Bioenergy is the only renewable energy that contributes to ocean acidification. Every day the woody biomass industry is systematically dumping tons of atmospheric carbon into our oceans, causing them to acidify. Nearly 25 percent of the biomass industry’s CO2 emissions will end up in our oceans, exacerbating ocean acidification. Yet, the industry has never publicly acknowledged any responsibility for its role in this accruing ecological disaster. If left unchecked, ocean acidification from forest bioenergy has the potential to render long-term damage to regional marine ecosystems and disrupt local seafood economies.

Biomass uses flawed carbon accounting

The biomass industry continuously hides behind the cloak of weak science: “We’re carbon neutral because we’re growing as much as we’re emitting.” This is a dangerous frame of reference that implies that somehow the “magic” biomass CO2 emissions are not acting as a greenhouse gas and contributing to global warming. That’s simply not true; just like fossil fuels, biomass produces harmful CO2 emissions and growing more trees doesn’t negate the science.
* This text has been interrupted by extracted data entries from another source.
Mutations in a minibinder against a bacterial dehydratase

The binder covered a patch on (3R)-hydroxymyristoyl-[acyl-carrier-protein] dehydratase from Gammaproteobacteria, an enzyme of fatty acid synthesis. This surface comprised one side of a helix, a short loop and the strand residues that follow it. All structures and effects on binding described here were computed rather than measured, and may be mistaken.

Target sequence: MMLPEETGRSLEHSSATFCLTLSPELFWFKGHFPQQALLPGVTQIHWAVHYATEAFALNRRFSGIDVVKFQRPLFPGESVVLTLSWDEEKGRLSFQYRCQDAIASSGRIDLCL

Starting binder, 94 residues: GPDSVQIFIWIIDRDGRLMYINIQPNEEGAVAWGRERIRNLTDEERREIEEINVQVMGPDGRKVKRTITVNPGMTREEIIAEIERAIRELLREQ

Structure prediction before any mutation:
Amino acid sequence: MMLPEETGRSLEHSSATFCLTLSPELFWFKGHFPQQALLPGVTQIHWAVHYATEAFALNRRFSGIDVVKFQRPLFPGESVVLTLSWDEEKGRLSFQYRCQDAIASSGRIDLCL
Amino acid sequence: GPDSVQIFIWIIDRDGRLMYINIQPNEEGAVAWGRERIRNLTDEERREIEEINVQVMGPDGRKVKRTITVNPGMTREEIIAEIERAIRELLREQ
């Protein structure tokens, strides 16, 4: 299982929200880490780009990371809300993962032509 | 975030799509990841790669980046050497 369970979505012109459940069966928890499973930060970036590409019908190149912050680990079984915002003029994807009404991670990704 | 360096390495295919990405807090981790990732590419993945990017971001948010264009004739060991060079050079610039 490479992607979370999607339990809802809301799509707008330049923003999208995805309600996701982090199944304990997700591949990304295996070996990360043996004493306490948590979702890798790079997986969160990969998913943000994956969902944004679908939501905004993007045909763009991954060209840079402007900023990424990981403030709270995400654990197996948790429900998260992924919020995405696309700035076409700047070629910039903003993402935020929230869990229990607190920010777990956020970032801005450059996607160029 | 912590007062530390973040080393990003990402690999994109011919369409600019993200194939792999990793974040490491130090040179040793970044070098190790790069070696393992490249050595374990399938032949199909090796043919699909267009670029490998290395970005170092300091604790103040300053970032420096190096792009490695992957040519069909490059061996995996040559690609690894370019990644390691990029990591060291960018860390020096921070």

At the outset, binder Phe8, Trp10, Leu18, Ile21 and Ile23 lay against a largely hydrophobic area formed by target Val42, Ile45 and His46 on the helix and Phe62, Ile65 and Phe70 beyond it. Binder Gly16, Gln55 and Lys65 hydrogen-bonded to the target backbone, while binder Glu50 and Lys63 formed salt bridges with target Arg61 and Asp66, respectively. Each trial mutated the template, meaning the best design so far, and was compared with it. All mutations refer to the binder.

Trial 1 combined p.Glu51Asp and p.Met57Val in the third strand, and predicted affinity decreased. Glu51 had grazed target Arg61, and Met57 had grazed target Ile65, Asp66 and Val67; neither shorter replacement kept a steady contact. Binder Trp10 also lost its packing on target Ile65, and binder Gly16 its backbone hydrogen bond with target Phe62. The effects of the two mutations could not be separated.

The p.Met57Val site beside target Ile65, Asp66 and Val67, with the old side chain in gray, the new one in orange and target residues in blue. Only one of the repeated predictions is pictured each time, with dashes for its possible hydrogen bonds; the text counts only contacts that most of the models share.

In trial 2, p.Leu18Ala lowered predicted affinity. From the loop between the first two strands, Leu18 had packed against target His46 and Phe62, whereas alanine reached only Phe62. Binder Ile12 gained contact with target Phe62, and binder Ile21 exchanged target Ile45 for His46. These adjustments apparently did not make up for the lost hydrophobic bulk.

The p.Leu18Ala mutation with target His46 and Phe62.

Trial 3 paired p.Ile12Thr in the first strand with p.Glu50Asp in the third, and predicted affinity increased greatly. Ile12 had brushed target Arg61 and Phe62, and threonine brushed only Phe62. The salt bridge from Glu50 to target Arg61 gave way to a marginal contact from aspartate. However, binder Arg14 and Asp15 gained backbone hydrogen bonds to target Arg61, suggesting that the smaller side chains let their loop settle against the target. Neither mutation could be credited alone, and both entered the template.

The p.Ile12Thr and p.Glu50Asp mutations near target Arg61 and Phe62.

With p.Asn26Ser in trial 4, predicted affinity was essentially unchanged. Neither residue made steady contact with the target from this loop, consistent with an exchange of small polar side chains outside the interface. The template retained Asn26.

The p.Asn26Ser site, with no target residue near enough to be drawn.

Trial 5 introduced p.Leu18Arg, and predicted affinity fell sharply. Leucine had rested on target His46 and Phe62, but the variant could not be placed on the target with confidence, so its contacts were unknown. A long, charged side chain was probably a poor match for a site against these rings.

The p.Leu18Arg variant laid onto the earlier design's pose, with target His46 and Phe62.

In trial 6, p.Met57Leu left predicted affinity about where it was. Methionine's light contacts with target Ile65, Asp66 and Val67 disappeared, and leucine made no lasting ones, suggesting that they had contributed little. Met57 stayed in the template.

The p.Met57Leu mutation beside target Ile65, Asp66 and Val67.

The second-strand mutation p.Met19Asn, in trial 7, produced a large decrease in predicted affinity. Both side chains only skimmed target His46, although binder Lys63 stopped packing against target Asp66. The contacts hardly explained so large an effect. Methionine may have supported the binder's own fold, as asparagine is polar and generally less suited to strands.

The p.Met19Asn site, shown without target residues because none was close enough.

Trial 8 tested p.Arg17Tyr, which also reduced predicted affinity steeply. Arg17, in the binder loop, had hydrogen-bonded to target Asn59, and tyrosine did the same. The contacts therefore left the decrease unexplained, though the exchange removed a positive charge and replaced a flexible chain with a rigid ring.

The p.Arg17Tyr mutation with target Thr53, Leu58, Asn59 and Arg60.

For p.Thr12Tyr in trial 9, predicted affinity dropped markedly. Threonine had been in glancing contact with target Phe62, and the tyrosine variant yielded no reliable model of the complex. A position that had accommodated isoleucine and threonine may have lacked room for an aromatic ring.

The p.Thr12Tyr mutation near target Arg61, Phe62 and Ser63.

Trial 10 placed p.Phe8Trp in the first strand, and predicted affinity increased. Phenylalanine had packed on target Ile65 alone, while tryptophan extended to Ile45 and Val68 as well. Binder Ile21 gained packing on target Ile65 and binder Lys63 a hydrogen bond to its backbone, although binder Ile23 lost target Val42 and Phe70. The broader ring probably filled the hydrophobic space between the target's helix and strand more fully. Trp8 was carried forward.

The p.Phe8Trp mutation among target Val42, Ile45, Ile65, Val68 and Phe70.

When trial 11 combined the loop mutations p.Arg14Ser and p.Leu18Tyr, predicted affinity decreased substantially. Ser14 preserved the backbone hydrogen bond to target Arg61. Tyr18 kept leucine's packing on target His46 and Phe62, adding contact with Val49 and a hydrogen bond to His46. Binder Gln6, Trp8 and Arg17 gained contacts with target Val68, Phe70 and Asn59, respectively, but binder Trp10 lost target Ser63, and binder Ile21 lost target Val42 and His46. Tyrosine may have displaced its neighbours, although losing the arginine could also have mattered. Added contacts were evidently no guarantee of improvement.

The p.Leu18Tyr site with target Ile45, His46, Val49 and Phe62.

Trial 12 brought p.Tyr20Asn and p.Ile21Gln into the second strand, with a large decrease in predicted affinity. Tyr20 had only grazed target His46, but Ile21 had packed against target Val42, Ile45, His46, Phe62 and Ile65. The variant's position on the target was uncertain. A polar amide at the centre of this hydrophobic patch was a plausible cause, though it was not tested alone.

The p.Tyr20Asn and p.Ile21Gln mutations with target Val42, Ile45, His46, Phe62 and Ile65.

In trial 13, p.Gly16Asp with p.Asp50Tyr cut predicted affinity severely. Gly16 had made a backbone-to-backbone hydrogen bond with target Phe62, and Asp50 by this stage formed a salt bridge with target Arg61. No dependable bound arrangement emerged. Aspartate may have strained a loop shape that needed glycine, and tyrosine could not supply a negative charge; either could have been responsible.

The biomass industry has conveniently created a “smoke and mirror” double standard for carbon emissions. The industry claims biomass is “good carbon” because it’s part of the active carbon cycle, and fossil fuels are “bad carbon” because they’re part of the inactive carbon cycle.

First of all, whether we like it, fossil fuel emissions are now part of the active carbon cycle. Second, the underlying problem isn’t about where we get our carbon from; the root of the problem is the conscious decision we make to extract and combust carbon-based fuels for our short-term energy needs. Carbon is carbon; our atmosphere makes no distinction between the harmful effects of carbon from biomass and fossil fuel.

Moving forward toward climate adaptation

The accelerating evidence of climate change is upon us. Our atmosphere and hydrosphere are already adversely affected by excess carbon. Our biosphere, however, has the ability to sequester and store vast amounts of CO2 as terrestrial carbon. That’s why our forest ecosystems play such an important role in the future of Earth’s climate adaptation.

Maine has a golden opportunity to become a global leader in developing advanced carbon management practices that spur new industries and jobs in forestry, agriculture and environmental science. I implore Maine’s biomass industry stakeholders, policymakers and higher education systems to rethink their woody biomass policy positions and to help establish a biomass energy public forum that addresses the important environmental issues associated with using forest bioenergy.

Brett Leuenberger is a nontraditional senior student at Unity College enrolled in the environmental writing and media studies program. He is a member of the Society of Environmental Journalists.